*Provided records*
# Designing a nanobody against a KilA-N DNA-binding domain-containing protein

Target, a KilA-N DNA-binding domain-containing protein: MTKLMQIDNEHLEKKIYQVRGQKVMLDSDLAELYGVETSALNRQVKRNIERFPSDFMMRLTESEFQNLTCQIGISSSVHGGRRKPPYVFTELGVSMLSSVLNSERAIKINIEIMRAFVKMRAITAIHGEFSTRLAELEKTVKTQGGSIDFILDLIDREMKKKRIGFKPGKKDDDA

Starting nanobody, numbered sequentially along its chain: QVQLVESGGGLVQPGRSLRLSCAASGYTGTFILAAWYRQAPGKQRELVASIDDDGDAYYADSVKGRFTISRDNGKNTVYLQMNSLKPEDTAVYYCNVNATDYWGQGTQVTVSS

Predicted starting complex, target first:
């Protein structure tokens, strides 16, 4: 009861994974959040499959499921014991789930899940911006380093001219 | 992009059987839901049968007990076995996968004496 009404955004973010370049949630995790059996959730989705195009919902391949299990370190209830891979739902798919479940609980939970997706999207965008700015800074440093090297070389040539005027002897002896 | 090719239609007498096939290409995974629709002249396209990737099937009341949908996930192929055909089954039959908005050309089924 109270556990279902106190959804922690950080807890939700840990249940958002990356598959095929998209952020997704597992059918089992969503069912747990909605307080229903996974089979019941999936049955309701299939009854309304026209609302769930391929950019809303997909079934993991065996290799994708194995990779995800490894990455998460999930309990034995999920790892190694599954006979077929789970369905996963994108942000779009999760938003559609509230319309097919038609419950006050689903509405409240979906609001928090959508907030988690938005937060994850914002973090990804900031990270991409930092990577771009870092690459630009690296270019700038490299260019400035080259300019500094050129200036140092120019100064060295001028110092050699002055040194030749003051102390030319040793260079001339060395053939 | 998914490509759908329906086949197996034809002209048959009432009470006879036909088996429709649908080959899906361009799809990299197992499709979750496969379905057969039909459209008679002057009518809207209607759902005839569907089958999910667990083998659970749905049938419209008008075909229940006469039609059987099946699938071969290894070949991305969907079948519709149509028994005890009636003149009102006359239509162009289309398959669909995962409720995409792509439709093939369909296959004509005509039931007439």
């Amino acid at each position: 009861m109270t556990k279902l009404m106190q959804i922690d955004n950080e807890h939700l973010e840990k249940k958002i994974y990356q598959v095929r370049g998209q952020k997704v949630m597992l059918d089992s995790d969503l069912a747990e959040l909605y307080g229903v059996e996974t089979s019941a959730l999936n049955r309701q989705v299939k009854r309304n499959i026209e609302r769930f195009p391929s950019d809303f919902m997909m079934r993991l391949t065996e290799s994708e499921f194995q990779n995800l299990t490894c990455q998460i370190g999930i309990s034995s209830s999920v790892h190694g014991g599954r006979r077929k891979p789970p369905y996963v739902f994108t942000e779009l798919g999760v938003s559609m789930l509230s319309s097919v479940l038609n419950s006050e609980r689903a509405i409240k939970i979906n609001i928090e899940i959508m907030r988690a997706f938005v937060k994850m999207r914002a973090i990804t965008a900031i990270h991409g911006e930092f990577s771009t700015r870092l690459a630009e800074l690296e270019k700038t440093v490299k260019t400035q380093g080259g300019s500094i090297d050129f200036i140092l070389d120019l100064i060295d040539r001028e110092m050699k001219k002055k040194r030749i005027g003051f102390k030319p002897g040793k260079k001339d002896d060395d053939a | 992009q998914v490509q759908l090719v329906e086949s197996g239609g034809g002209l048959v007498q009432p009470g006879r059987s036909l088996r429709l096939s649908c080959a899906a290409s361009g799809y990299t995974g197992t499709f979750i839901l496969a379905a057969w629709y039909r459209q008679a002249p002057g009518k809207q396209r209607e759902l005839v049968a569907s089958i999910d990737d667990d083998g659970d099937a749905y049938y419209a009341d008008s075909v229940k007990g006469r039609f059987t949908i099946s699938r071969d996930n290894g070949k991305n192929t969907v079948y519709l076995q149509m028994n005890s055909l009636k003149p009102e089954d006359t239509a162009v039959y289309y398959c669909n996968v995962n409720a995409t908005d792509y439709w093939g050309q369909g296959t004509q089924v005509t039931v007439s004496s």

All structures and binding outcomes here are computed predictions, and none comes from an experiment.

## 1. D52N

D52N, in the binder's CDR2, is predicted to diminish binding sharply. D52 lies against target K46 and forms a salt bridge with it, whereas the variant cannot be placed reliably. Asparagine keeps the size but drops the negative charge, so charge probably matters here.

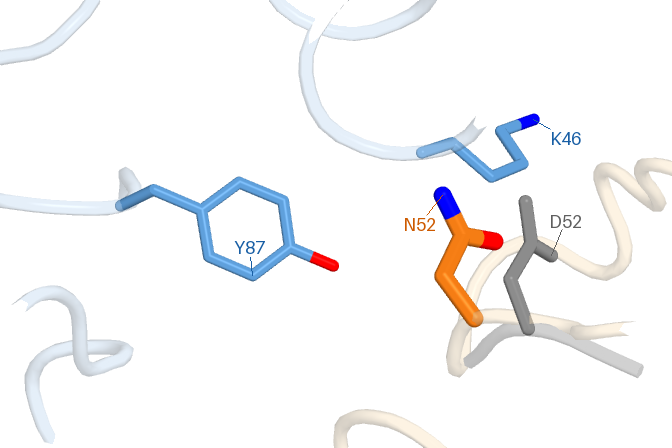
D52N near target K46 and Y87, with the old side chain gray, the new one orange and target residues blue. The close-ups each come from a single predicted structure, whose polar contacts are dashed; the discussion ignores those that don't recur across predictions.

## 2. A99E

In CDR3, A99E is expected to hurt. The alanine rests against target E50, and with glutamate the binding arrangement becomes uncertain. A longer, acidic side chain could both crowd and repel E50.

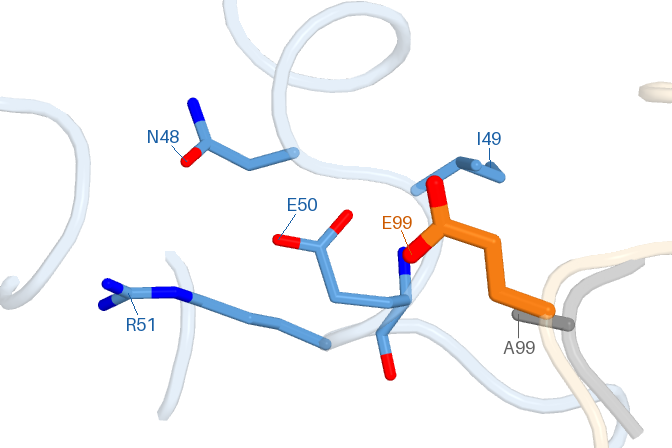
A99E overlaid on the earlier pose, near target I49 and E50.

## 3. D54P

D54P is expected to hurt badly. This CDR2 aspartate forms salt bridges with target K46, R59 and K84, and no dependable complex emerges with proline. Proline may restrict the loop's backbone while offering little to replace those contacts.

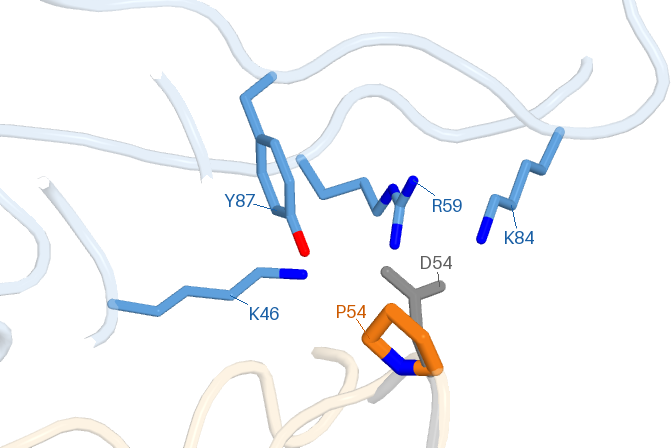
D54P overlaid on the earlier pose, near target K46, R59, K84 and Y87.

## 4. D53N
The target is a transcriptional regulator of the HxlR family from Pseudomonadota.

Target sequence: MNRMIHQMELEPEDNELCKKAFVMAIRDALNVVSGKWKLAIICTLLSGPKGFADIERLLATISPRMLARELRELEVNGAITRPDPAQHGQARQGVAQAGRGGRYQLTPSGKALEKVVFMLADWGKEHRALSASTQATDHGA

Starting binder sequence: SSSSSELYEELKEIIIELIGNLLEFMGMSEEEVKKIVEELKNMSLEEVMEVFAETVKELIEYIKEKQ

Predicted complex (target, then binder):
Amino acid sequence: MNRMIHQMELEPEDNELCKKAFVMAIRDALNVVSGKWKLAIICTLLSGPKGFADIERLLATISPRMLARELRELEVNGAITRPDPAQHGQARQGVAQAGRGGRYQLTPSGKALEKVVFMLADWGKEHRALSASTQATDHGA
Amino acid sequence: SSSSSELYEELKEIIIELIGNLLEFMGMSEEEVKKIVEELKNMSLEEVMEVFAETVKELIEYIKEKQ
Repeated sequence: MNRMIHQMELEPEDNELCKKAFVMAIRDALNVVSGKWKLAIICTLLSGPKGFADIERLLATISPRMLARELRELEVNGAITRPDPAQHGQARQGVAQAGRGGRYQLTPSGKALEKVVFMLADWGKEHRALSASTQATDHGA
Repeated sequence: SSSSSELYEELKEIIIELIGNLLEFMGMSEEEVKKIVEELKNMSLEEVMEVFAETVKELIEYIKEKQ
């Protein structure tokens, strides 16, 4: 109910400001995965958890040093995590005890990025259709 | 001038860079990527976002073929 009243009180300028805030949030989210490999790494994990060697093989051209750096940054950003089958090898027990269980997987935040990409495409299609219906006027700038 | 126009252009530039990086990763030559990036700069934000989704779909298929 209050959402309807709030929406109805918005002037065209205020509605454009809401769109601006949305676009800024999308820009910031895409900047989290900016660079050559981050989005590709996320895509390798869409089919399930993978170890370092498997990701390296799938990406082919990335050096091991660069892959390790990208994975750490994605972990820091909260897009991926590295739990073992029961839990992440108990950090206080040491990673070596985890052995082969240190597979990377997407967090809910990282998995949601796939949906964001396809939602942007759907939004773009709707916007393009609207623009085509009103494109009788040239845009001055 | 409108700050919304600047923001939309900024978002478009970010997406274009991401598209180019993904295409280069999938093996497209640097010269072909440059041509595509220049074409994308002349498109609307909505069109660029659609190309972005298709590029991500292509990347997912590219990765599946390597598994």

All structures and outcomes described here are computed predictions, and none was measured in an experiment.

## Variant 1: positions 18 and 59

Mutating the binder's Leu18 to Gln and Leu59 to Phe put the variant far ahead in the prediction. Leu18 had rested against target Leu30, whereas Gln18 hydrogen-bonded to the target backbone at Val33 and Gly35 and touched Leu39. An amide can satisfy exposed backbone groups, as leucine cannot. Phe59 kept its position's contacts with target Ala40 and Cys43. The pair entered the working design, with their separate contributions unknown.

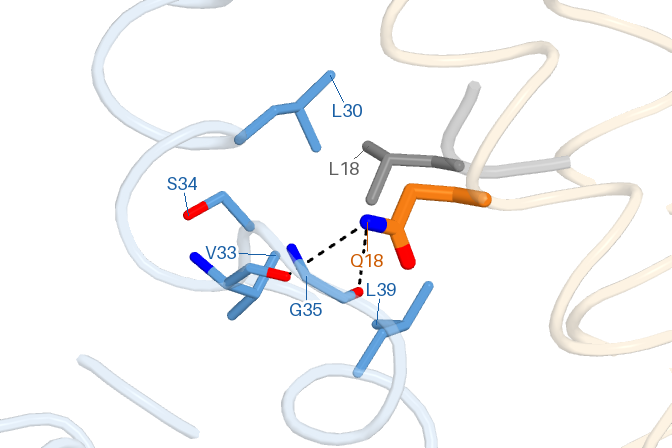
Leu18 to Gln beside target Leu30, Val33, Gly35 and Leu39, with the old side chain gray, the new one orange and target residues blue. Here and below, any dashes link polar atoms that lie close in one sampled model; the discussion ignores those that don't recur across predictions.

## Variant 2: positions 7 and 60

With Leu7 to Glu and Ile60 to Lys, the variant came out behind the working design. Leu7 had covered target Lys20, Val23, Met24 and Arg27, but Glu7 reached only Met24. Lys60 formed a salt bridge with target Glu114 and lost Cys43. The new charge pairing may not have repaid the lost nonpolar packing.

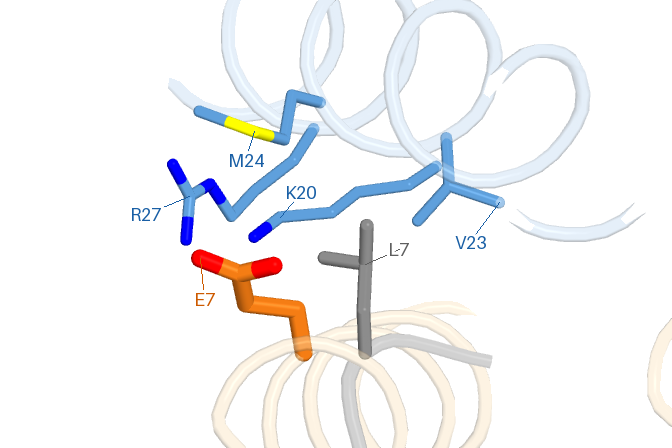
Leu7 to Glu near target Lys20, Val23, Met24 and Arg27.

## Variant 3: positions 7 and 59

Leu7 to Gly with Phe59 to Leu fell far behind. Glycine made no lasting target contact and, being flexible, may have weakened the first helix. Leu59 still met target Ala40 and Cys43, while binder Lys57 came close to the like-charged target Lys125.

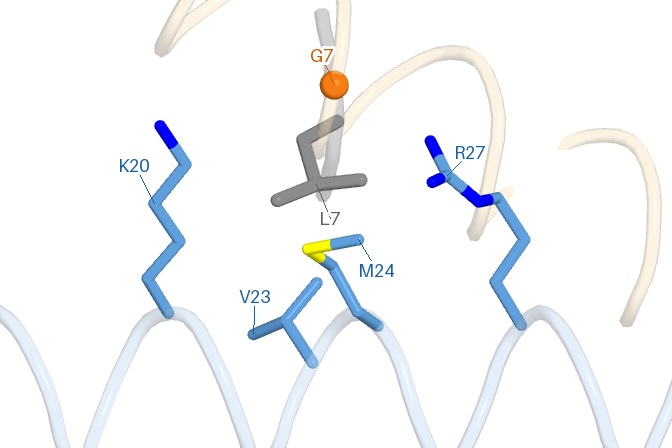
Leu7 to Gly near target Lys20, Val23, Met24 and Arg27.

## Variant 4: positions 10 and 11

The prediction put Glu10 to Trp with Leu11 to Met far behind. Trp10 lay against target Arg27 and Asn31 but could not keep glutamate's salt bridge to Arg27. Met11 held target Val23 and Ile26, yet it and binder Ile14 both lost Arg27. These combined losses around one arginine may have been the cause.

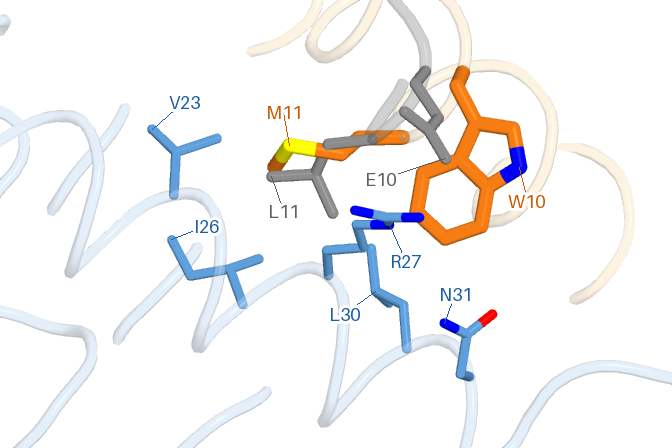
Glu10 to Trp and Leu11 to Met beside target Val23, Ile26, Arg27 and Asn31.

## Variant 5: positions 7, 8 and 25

*Exercise aim*
Reproduce verbatim the lines above, from the line with "Leu18 to Gln beside" through the line with "## Variant 2: positions 7 and 60".

*Task result*
Leu18 to Gln beside target Leu30, Val33, Gly35 and Leu39, with the old side chain gray, the new one orange and target residues blue. Here and below, any dashes link polar atoms that lie close in one sampled model; the discussion ignores those that don't recur across predictions.

## Variant 2: positions 7 and 60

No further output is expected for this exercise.